By Vice Chancellor Professor Ian O’Connor
One of the highlight’s of the last month has been witnessing the generosity of those who support Griffith – and this was brought home to me in a number of ways.
On October 17, I attended the thanksgiving service dedicated to the remembrance of those who donate to the University’s body bequest program. The names of 38 donors were read out in a deeply moving ceremony attended by the families and friends of donors, and by the staff and students who benefit from this generous act of giving. Professors Allan Cripps, Mark Forwood, Belinda Beck, and their incredible team of support staff and students, are to be congratulated for organising a beautiful 2013 Thanksgiving Service. The ceremony concluded with an extraordinary reading of “The Valley of Dry Bones – Ezekiel 37: 1-10”, interspersed with a haunting rendition of ‘Dry Bones’ by the Gold Coast Sounds choir.
Relay For Life
Two days later on October 19, I had the privilege of opening the inaugural Griffith University Gold Coast Relay for Life at our Gold Coast campus. Organised by the Griffith University Student Guild, in collaboration with Cancer Council Queensland, the event saw 30 teams engage in 18 hours of constant motion in front of the library.

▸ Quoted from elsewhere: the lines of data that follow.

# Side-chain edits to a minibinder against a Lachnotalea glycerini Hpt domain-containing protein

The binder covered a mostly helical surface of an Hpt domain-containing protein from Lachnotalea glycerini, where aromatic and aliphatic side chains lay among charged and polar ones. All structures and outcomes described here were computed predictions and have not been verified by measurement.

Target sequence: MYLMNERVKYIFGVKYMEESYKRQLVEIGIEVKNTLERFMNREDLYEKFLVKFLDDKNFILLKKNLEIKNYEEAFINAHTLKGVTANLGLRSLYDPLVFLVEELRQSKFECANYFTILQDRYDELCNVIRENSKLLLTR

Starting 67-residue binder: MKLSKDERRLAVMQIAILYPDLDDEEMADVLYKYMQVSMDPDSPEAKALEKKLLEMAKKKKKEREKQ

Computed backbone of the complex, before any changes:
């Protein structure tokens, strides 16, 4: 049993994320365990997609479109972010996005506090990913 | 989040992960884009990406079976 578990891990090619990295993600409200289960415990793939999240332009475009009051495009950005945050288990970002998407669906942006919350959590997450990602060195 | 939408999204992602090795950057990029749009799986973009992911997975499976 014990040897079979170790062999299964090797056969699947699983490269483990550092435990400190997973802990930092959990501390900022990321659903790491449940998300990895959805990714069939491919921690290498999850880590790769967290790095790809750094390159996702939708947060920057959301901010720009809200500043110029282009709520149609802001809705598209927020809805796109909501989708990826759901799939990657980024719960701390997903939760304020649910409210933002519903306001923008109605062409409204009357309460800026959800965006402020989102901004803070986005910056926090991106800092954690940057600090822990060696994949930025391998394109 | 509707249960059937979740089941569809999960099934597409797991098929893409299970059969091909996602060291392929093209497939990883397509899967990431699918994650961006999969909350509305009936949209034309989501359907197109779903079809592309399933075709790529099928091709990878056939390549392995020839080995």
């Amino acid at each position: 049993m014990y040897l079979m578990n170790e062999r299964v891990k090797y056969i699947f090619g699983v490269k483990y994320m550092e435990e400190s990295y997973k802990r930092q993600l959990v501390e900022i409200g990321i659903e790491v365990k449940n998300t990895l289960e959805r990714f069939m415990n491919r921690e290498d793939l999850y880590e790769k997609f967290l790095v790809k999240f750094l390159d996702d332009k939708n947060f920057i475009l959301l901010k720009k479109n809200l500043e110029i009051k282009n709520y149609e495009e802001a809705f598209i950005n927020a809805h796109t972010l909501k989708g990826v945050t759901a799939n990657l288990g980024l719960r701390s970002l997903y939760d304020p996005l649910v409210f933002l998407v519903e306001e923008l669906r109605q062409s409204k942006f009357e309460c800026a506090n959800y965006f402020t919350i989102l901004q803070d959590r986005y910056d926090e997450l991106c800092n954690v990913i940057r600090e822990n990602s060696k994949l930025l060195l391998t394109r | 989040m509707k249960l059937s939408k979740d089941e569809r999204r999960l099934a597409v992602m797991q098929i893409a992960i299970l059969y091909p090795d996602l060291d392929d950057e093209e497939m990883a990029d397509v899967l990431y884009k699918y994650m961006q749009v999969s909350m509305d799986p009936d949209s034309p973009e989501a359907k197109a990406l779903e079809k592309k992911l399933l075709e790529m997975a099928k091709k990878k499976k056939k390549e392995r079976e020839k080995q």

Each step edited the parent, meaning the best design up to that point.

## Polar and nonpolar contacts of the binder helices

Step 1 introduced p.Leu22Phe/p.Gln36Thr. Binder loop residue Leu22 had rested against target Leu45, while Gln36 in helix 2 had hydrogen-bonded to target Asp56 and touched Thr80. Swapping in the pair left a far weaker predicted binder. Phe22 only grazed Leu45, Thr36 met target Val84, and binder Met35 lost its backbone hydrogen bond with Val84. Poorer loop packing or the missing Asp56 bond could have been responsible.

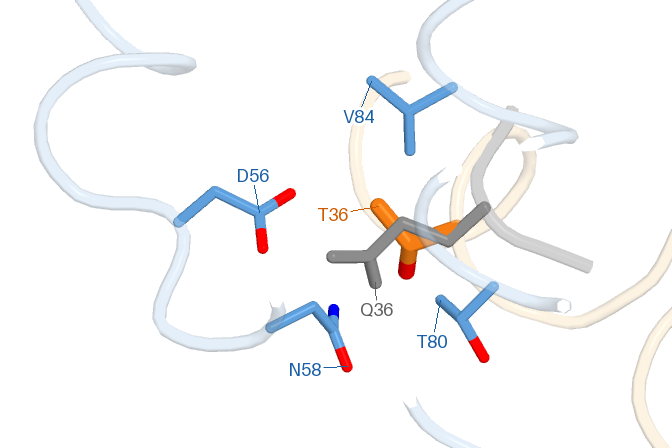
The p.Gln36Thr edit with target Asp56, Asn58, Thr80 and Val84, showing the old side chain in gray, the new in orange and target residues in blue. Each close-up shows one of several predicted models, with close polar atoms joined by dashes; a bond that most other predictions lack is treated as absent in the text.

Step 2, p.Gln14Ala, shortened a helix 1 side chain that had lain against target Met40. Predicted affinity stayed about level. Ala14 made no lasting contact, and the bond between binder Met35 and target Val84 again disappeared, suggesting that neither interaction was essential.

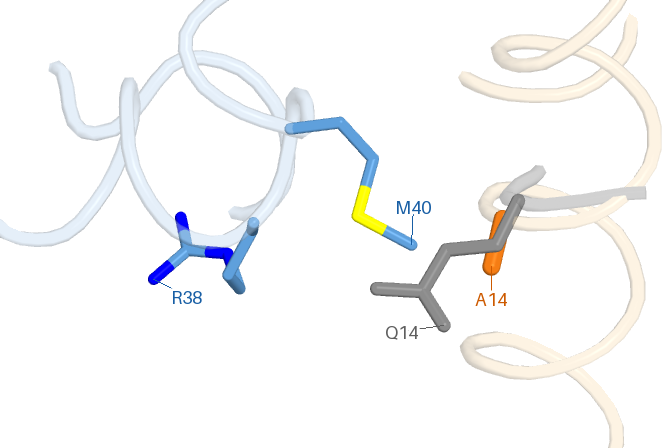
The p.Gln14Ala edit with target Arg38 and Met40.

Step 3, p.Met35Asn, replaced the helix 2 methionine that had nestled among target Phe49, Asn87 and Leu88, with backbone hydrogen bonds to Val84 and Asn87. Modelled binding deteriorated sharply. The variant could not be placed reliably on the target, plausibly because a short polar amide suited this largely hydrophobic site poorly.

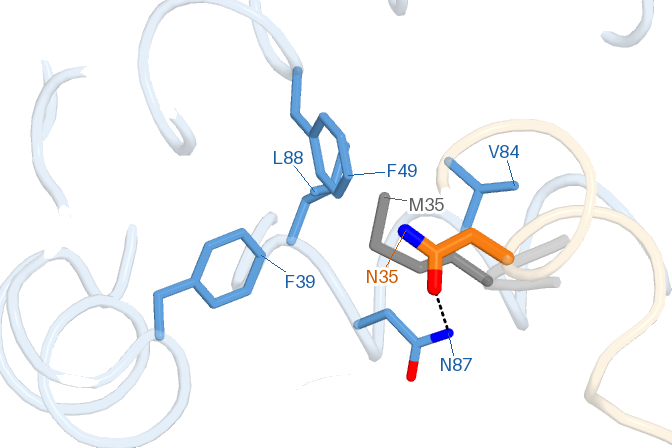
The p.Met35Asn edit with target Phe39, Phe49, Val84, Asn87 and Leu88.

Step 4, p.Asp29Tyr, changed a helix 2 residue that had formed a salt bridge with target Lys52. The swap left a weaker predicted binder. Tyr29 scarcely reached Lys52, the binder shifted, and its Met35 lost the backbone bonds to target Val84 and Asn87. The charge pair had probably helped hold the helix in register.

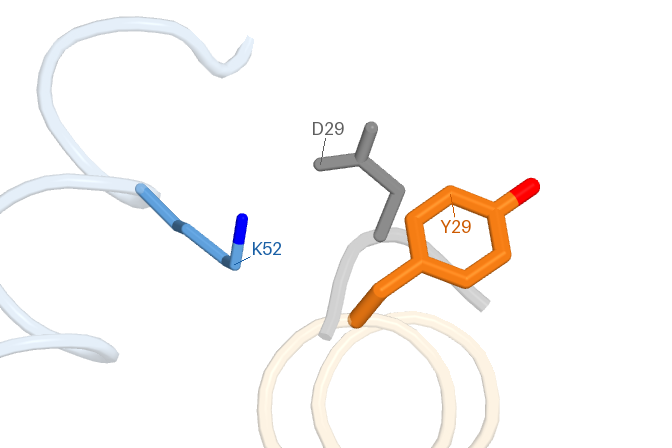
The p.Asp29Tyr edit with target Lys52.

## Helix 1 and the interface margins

Dr Robyn Cameron, a survivor of cancer, delivered a wonderfully inspiring speech prior to the relay commencing. I was delighted to see so many students involved in this event – many in fantastically ‘themed’ attire.
Congratulations to all the students for their participation and a warm thanks to their sponsors for their great support. Also a special thanks to the Gold Coast Student Guild, especially Relay Chair Steve Harris, President Cameron Harrison and General Manager Wayne Watt, for organising a fabulous event. Developing a commitment to philanthropy and volunteerism is an expression of Griffith’s core values.
Vale John Kearney
October started with the very sad news that one of the Coast’s great philanthropists, and one of the champion supporters of Griffith and higher education in general – Mr John Kearney – passed away at the age of 90.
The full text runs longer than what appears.